A systematic structural study of complexes formed by aluminium and gallium trihalides with 4,4′-bipyridine (bipy) in 2 : 1, 1 : 1, and 1 : 2 stoichiometric ratios has been performed. Molecular structures of 11 complexes in the solid state have been determined for the first time. Complexes of 2 : 1 composition are molecular, while complexes of 1 : 1 composition form metal–organic frameworks of different kinds: an ionic 3D network (three interpenetrated lvt nets for AlCl₃bipy), an ionic 2D network for AlBr₃bipy and GaBr₃bipy and a 1D coordination polymer in the case of GaCl₃bipy. Thus, the nature of the Lewis acid plays a critical role in the structural type of the complex in the solid state. Incorporation of excess bipy molecules into (GaCl₃bipy)_∞ (formation of crystallosolvate) leads to an unprecedented change of the molecular structure from a non-ionic 1D coordination polymer to an ionic 2D metal organic framework [GaCl₂bipy₂]⁺[GaCl₄]⁻·2bipy.

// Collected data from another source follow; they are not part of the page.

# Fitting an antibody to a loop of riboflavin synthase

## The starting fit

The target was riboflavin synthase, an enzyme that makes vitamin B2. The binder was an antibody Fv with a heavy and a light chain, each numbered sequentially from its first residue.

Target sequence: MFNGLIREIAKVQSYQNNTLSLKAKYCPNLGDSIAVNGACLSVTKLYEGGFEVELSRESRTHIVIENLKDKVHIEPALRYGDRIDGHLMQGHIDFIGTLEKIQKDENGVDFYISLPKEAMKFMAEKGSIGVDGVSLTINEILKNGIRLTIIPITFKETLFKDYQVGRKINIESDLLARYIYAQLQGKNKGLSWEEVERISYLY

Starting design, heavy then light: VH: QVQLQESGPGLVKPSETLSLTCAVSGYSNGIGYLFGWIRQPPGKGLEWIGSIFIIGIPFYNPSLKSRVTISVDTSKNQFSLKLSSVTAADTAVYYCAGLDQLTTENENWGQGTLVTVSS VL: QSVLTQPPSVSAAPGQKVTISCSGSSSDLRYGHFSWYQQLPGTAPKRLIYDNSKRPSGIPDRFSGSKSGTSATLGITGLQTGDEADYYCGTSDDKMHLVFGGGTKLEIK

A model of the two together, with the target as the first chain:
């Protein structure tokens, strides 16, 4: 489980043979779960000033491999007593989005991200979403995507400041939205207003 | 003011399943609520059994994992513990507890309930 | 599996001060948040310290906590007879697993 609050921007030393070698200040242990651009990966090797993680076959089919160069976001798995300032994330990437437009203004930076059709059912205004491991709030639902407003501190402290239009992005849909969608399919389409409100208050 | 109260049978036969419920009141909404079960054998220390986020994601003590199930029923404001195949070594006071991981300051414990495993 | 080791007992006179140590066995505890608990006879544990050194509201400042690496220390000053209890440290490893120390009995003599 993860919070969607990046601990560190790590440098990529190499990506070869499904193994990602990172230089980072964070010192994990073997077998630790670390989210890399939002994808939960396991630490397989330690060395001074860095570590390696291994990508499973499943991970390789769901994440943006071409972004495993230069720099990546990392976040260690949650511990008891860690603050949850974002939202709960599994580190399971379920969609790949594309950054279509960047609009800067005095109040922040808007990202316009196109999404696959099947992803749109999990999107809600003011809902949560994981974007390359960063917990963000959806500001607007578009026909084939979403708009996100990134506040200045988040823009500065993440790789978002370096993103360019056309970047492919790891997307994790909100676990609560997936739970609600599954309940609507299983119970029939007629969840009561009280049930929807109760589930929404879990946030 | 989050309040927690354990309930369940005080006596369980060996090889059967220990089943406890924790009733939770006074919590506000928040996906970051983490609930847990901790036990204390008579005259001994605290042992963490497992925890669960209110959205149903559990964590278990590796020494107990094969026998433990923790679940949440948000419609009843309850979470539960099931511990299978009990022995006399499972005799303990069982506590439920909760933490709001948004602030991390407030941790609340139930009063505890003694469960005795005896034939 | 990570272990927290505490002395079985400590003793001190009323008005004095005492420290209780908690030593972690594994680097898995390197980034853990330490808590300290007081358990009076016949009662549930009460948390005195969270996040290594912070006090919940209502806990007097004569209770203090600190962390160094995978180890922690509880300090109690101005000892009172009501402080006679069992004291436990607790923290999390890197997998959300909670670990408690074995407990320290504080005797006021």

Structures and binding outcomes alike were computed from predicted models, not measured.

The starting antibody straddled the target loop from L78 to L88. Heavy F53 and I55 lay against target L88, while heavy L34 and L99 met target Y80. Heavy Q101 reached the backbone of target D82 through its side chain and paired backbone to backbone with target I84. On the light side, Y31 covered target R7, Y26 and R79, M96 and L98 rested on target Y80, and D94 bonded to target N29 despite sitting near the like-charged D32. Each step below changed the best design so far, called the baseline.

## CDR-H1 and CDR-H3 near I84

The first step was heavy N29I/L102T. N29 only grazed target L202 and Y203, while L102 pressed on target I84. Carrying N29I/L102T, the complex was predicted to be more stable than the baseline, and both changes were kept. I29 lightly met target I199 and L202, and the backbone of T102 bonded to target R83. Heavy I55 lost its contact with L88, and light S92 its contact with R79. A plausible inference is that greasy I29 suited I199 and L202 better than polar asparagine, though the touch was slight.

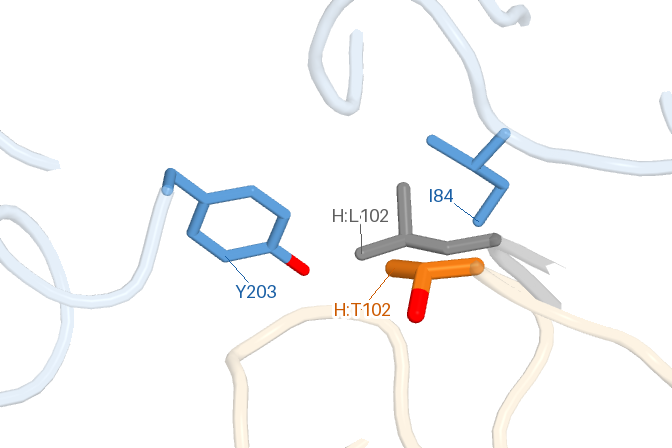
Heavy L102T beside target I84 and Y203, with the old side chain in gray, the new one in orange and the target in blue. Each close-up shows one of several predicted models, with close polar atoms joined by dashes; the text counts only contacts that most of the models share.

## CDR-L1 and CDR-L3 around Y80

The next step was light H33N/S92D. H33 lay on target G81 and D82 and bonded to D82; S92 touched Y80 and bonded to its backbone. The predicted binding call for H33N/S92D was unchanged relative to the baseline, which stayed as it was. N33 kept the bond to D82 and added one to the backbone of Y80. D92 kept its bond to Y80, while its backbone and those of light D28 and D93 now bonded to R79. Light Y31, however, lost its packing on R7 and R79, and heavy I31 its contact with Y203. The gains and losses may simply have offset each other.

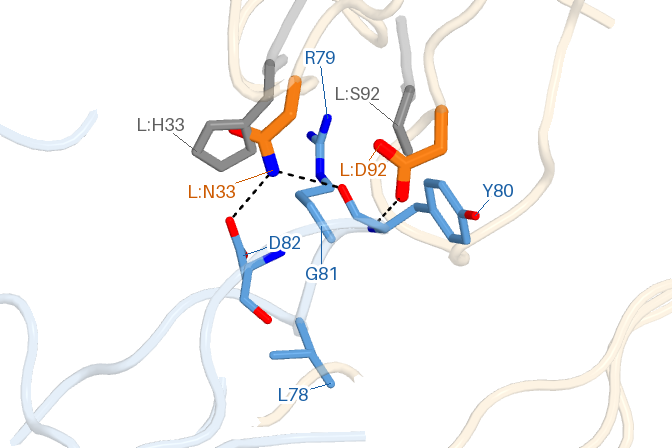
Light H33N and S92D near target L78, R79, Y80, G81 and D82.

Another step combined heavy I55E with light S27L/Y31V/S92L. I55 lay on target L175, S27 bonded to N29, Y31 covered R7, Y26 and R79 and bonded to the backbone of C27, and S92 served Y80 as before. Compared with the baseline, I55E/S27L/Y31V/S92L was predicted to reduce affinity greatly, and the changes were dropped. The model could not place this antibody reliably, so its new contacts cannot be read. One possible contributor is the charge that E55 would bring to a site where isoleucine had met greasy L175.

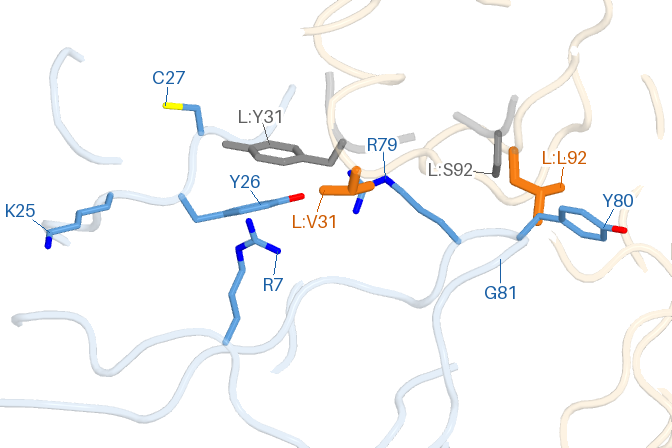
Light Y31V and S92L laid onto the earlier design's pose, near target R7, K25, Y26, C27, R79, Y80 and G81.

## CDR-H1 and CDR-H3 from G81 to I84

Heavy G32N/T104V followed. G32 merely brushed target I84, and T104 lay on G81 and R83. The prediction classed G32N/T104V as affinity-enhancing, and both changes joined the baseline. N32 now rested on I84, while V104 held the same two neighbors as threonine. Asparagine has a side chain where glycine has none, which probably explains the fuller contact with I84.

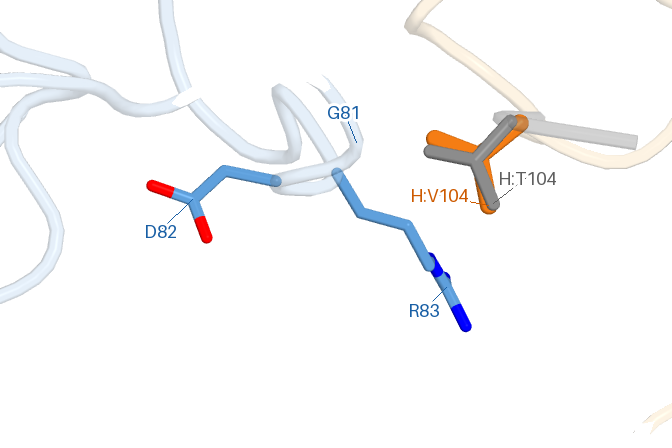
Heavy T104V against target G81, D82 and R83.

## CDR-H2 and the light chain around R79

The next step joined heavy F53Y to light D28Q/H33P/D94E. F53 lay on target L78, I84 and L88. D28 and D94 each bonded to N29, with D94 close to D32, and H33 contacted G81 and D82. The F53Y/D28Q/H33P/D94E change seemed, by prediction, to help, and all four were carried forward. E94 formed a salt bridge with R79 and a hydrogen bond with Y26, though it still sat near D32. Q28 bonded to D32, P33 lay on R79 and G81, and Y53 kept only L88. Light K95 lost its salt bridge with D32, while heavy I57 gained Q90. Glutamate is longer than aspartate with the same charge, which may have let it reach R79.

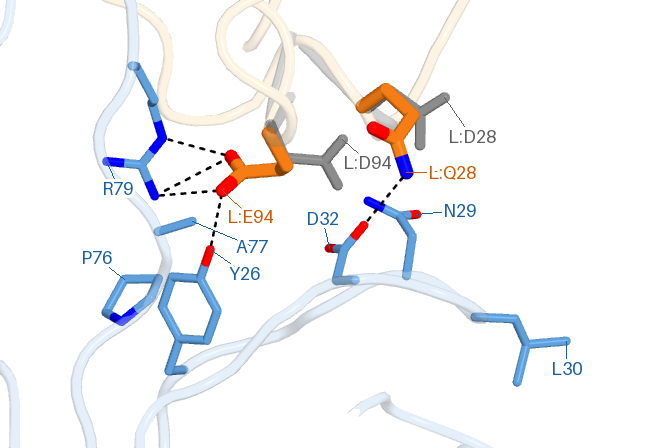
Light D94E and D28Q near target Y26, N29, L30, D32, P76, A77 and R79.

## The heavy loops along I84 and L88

As indicated by the temperature-dependent XRD study, removal of bipy by heating in a vacuum restores the non-ionic 1D structure. Quantum chemical computations for simple cluster model systems (up to eight Al and Ga atoms) reveal that ionic forms are slightly favourable, although the energy differences between the ionic and non-ionic structures are not large. These theoretical predictions are in good agreement with experimental findings. Thus, even relatively simple cluster models may be used to indicate the structural preferences in the solid state. Both experimental and computational IR frequency shifts of the in-plane ring bending mode of bipy upon complexation correlate well with the M–N bond distances in the complexes.